Clichéd subject matter can be a symptom of shallow understanding. Experiencing our subject matter firsthand helps us absorb complexities and discover surprising insights, leading to enriched outcomes. Envision a painting of a tree copied from a found internet photograph. Then, imagine the possibilities of a work executed by a person who loves to climb, sit under, caress, plant, and nurture trees, one who has observed their qualities through downpours, windstorms, and the Fall twilight filtered through leaf layers. They don’t just see, but feel these living, breathing giants straining to grow toward the sun, cooperatively respecting their neighbor’s space high in their crowns, and communicating with their community underground. Inspiration is not just gleaned through the eyes but through our entire bodies, intellect, and feelings.

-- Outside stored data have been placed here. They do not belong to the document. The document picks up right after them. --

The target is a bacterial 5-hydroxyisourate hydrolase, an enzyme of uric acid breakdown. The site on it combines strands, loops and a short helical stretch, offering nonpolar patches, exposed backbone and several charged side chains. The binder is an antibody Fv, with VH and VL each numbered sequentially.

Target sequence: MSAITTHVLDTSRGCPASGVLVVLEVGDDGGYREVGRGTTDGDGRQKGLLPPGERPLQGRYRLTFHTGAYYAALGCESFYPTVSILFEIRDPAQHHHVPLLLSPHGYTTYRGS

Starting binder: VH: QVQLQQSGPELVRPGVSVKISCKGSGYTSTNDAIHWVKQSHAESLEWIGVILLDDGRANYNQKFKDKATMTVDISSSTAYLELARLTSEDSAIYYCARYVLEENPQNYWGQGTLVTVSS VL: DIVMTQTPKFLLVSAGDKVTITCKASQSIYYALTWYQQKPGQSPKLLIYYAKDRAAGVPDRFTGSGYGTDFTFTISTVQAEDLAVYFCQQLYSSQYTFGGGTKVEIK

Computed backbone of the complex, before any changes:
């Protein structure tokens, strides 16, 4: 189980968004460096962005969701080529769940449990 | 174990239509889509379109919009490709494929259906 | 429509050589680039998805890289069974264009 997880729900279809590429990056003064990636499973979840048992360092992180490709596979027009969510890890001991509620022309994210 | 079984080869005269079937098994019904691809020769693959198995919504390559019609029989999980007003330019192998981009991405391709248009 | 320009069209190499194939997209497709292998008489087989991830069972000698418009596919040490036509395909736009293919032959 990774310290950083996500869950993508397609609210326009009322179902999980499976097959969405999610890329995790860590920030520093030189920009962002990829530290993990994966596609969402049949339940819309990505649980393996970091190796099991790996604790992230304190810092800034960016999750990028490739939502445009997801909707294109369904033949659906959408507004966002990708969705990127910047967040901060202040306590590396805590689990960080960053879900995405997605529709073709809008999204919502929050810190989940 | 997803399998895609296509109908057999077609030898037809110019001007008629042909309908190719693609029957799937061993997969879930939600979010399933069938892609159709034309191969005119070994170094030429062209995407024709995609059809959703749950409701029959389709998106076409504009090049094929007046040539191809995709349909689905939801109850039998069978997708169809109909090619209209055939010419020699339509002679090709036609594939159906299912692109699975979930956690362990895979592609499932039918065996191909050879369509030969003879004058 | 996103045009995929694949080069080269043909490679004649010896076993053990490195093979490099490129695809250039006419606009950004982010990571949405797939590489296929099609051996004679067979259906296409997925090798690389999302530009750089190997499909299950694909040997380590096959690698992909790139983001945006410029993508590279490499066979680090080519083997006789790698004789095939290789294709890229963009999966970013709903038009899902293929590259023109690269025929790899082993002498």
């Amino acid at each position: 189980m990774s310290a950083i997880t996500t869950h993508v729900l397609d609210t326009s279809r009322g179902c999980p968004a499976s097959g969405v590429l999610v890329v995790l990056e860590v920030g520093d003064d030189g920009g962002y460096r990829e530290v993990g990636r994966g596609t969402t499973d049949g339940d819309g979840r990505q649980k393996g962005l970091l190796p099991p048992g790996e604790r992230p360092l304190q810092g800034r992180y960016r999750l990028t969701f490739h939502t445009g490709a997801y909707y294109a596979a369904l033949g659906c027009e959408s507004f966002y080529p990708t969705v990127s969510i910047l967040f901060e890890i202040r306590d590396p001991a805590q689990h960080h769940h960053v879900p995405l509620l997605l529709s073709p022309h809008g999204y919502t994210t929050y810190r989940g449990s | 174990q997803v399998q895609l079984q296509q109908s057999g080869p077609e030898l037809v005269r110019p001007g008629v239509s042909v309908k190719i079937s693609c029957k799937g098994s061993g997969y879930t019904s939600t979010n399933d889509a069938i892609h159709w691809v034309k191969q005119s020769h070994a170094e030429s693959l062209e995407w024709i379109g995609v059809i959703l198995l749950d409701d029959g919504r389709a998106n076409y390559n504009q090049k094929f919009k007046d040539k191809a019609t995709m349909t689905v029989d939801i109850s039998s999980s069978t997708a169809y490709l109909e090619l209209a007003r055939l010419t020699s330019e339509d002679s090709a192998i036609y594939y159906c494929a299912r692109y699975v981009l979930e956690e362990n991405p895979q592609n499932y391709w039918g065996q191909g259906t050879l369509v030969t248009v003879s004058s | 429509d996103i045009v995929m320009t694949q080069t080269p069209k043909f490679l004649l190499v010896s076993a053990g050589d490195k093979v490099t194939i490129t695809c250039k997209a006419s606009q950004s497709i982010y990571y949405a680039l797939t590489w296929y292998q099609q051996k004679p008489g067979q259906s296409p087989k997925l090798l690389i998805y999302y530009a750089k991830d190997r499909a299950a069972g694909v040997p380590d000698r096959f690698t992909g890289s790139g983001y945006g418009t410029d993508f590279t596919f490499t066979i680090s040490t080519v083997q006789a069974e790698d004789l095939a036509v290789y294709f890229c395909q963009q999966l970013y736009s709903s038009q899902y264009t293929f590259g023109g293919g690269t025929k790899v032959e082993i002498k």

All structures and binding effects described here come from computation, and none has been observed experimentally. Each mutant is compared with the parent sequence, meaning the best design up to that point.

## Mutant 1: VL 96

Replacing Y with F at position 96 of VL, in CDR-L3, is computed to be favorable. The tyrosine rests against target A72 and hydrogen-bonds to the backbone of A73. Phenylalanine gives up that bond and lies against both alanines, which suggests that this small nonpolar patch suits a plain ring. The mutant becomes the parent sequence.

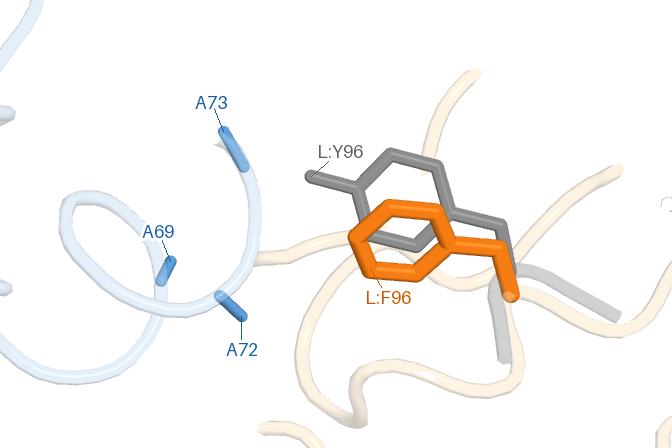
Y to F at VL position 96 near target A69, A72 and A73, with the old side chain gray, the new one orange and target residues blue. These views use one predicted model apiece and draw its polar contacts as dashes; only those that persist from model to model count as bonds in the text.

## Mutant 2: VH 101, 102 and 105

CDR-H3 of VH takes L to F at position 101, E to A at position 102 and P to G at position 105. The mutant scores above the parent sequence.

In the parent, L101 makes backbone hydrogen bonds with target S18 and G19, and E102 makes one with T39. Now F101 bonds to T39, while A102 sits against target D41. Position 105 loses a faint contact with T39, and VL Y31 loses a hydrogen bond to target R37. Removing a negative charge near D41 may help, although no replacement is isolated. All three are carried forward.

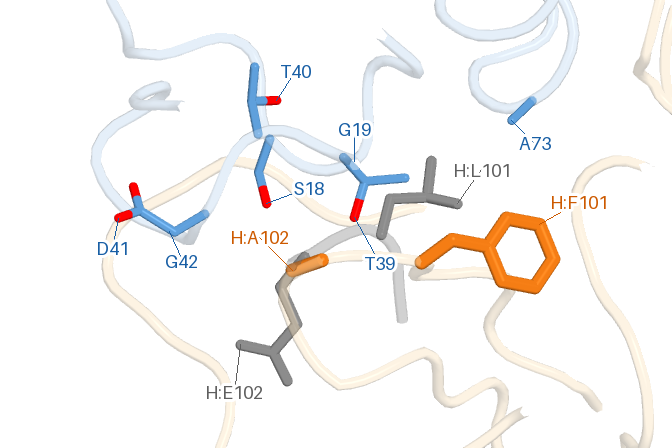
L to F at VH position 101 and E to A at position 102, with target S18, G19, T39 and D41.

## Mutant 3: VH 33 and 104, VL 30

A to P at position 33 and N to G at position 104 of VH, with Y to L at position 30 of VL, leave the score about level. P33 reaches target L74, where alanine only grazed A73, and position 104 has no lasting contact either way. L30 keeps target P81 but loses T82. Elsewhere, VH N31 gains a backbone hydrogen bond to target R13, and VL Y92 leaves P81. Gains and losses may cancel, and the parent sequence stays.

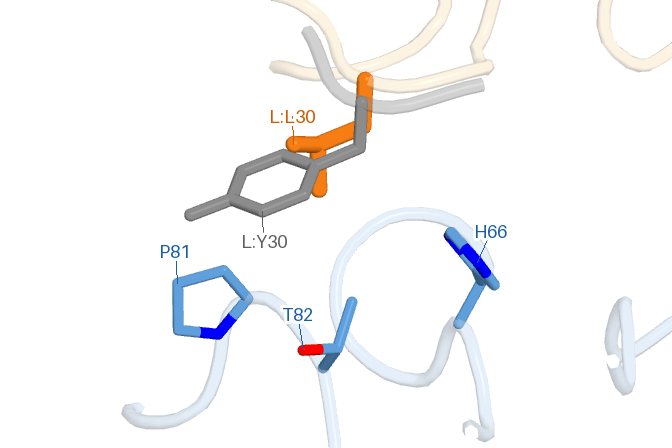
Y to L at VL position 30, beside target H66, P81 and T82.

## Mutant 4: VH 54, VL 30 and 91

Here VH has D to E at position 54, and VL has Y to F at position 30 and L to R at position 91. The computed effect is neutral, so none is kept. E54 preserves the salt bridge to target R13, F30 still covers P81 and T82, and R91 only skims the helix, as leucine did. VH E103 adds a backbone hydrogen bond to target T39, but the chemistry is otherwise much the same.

Kate Kretz in Art From Your Core: A Holistic Guide to Visual Voice

Comments are welcome!

Pearls from artists* # 126

Self-portrait with "Blue Misterioso"

Self-portrait with “Blue Misterioso”

* an ongoing series of quotations – mostly from artists, to artists – that offers wisdom, inspiration, and advice for the sometimes lonely road we are on.

Photography is an elegiac art, a twilight art.  There is no subject the photographer might attempt that could not be touched with pathos.  All photogrpahs are memento mori.  To take a photograph is to participate in another person’s (or thing’s) mortality, vulnerability, mutability.  precisely by slicing out this moment and freezing it, all photographs testify to time’s relentless melt.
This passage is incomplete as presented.